[The records]
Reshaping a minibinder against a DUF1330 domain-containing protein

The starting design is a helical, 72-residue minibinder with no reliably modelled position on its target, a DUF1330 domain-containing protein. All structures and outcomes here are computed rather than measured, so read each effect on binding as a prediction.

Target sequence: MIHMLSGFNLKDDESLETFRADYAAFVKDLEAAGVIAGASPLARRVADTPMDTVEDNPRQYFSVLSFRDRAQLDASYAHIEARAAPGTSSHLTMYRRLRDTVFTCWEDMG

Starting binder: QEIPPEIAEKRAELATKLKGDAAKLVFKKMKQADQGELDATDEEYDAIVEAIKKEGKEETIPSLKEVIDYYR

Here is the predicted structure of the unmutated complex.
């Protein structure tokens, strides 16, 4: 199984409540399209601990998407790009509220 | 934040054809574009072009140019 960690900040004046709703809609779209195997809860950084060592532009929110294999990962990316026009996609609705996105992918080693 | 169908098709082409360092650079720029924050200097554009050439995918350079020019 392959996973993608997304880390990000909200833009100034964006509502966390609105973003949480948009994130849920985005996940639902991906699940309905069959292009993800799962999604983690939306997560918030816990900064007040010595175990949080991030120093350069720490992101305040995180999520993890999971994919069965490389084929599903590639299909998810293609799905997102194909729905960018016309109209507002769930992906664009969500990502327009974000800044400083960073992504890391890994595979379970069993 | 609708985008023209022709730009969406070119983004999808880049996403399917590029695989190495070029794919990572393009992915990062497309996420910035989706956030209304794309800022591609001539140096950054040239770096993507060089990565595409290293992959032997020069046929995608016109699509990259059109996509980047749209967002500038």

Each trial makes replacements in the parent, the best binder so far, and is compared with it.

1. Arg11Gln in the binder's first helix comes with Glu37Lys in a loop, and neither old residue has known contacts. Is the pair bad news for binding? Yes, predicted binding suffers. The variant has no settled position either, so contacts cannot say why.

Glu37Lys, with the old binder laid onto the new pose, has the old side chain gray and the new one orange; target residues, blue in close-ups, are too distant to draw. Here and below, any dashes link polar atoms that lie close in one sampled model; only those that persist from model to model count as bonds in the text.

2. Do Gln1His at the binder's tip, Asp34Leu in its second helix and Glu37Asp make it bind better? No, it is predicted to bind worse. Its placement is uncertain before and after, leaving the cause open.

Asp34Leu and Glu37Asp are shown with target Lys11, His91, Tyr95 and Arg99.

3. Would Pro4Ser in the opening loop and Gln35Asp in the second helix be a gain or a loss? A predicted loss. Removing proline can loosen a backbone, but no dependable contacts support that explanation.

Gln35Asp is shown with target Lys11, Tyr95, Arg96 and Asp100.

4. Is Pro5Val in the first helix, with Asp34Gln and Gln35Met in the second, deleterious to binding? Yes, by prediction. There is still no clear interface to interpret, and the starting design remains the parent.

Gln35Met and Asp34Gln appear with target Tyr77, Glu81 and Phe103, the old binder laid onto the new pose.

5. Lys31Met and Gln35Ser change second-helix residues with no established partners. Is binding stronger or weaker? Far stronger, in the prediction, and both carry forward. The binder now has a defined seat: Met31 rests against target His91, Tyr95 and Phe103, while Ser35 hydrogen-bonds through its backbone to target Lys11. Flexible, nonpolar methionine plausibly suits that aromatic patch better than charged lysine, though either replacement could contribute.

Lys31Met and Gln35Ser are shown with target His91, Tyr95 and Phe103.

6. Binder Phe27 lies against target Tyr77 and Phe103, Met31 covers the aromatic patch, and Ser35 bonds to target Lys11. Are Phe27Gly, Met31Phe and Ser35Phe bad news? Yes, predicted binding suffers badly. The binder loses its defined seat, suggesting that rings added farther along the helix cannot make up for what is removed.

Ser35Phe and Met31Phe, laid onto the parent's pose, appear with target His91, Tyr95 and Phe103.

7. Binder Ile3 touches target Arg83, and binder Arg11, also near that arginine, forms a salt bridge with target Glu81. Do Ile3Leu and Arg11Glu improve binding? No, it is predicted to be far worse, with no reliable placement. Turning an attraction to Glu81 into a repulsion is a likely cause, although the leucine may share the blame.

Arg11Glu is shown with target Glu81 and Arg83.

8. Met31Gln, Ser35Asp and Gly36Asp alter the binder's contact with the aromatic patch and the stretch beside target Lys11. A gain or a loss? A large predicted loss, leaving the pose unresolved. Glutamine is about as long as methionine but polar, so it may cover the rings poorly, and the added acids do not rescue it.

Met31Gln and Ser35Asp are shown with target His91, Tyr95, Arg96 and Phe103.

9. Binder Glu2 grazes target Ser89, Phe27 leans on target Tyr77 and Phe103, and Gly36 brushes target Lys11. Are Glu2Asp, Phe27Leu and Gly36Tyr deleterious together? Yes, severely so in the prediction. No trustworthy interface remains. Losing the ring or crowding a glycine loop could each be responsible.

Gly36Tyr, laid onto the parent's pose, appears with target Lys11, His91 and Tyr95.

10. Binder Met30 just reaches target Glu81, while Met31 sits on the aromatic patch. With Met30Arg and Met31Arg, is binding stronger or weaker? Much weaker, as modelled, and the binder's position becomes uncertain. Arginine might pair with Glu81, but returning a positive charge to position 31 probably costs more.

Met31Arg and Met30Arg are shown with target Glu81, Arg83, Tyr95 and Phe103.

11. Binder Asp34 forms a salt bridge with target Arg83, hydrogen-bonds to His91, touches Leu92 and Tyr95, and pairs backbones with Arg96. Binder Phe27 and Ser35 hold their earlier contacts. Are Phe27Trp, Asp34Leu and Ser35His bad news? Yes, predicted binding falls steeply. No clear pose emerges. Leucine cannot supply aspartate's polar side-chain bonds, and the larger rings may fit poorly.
[/The records]
• [Task prompt]:
Print every record above once more, exactly as written.

• [Solution to this exercise]:
Reshaping a minibinder against a DUF1330 domain-containing protein

The starting design is a helical, 72-residue minibinder with no reliably modelled position on its target, a DUF1330 domain-containing protein. All structures and outcomes here are computed rather than measured, so read each effect on binding as a prediction.

Target sequence: MIHMLSGFNLKDDESLETFRADYAAFVKDLEAAGVIAGASPLARRVADTPMDTVEDNPRQYFSVLSFRDRAQLDASYAHIEARAAPGTSSHLTMYRRLRDTVFTCWEDMG

Starting binder: QEIPPEIAEKRAELATKLKGDAAKLVFKKMKQADQGELDATDEEYDAIVEAIKKEGKEETIPSLKEVIDYYR

Here is the predicted structure of the unmutated complex.
């Protein structure tokens, strides 16, 4: 199984409540399209601990998407790009509220 | 934040054809574009072009140019 960690900040004046709703809609779209195997809860950084060592532009929110294999990962990316026009996609609705996105992918080693 | 169908098709082409360092650079720029924050200097554009050439995918350079020019 392959996973993608997304880390990000909200833009100034964006509502966390609105973003949480948009994130849920985005996940639902991906699940309905069959292009993800799962999604983690939306997560918030816990900064007040010595175990949080991030120093350069720490992101305040995180999520993890999971994919069965490389084929599903590639299909998810293609799905997102194909729905960018016309109209507002769930992906664009969500990502327009974000800044400083960073992504890391890994595979379970069993 | 609708985008023209022709730009969406070119983004999808880049996403399917590029695989190495070029794919990572393009992915990062497309996420910035989706956030209304794309800022591609001539140096950054040239770096993507060089990565595409290293992959032997020069046929995608016109699509990259059109996509980047749209967002500038």

Each trial makes replacements in the parent, the best binder so far, and is compared with it.

1. Arg11Gln in the binder's first helix comes with Glu37Lys in a loop, and neither old residue has known contacts. Is the pair bad news for binding? Yes, predicted binding suffers. The variant has no settled position either, so contacts cannot say why.

Glu37Lys, with the old binder laid onto the new pose, has the old side chain gray and the new one orange; target residues, blue in close-ups, are too distant to draw. Here and below, any dashes link polar atoms that lie close in one sampled model; only those that persist from model to model count as bonds in the text.

2. Do Gln1His at the binder's tip, Asp34Leu in its second helix and Glu37Asp make it bind better? No, it is predicted to bind worse. Its placement is uncertain before and after, leaving the cause open.

Asp34Leu and Glu37Asp are shown with target Lys11, His91, Tyr95 and Arg99.

3. Would Pro4Ser in the opening loop and Gln35Asp in the second helix be a gain or a loss? A predicted loss. Removing proline can loosen a backbone, but no dependable contacts support that explanation.

Gln35Asp is shown with target Lys11, Tyr95, Arg96 and Asp100.

4. Is Pro5Val in the first helix, with Asp34Gln and Gln35Met in the second, deleterious to binding? Yes, by prediction. There is still no clear interface to interpret, and the starting design remains the parent.

Gln35Met and Asp34Gln appear with target Tyr77, Glu81 and Phe103, the old binder laid onto the new pose.

5. Lys31Met and Gln35Ser change second-helix residues with no established partners. Is binding stronger or weaker? Far stronger, in the prediction, and both carry forward. The binder now has a defined seat: Met31 rests against target His91, Tyr95 and Phe103, while Ser35 hydrogen-bonds through its backbone to target Lys11. Flexible, nonpolar methionine plausibly suits that aromatic patch better than charged lysine, though either replacement could contribute.

Lys31Met and Gln35Ser are shown with target His91, Tyr95 and Phe103.

6. Binder Phe27 lies against target Tyr77 and Phe103, Met31 covers the aromatic patch, and Ser35 bonds to target Lys11. Are Phe27Gly, Met31Phe and Ser35Phe bad news? Yes, predicted binding suffers badly. The binder loses its defined seat, suggesting that rings added farther along the helix cannot make up for what is removed.

Ser35Phe and Met31Phe, laid onto the parent's pose, appear with target His91, Tyr95 and Phe103.

7. Binder Ile3 touches target Arg83, and binder Arg11, also near that arginine, forms a salt bridge with target Glu81. Do Ile3Leu and Arg11Glu improve binding? No, it is predicted to be far worse, with no reliable placement. Turning an attraction to Glu81 into a repulsion is a likely cause, although the leucine may share the blame.

Arg11Glu is shown with target Glu81 and Arg83.

8. Met31Gln, Ser35Asp and Gly36Asp alter the binder's contact with the aromatic patch and the stretch beside target Lys11. A gain or a loss? A large predicted loss, leaving the pose unresolved. Glutamine is about as long as methionine but polar, so it may cover the rings poorly, and the added acids do not rescue it.

Met31Gln and Ser35Asp are shown with target His91, Tyr95, Arg96 and Phe103.

9. Binder Glu2 grazes target Ser89, Phe27 leans on target Tyr77 and Phe103, and Gly36 brushes target Lys11. Are Glu2Asp, Phe27Leu and Gly36Tyr deleterious together? Yes, severely so in the prediction. No trustworthy interface remains. Losing the ring or crowding a glycine loop could each be responsible.

Gly36Tyr, laid onto the parent's pose, appears with target Lys11, His91 and Tyr95.

10. Binder Met30 just reaches target Glu81, while Met31 sits on the aromatic patch. With Met30Arg and Met31Arg, is binding stronger or weaker? Much weaker, as modelled, and the binder's position becomes uncertain. Arginine might pair with Glu81, but returning a positive charge to position 31 probably costs more.

Met31Arg and Met30Arg are shown with target Glu81, Arg83, Tyr95 and Phe103.

11. Binder Asp34 forms a salt bridge with target Arg83, hydrogen-bonds to His91, touches Leu92 and Tyr95, and pairs backbones with Arg96. Binder Phe27 and Ser35 hold their earlier contacts. Are Phe27Trp, Asp34Leu and Ser35His bad news? Yes, predicted binding falls steeply. No clear pose emerges. Leucine cannot supply aspartate's polar side-chain bonds, and the larger rings may fit poorly.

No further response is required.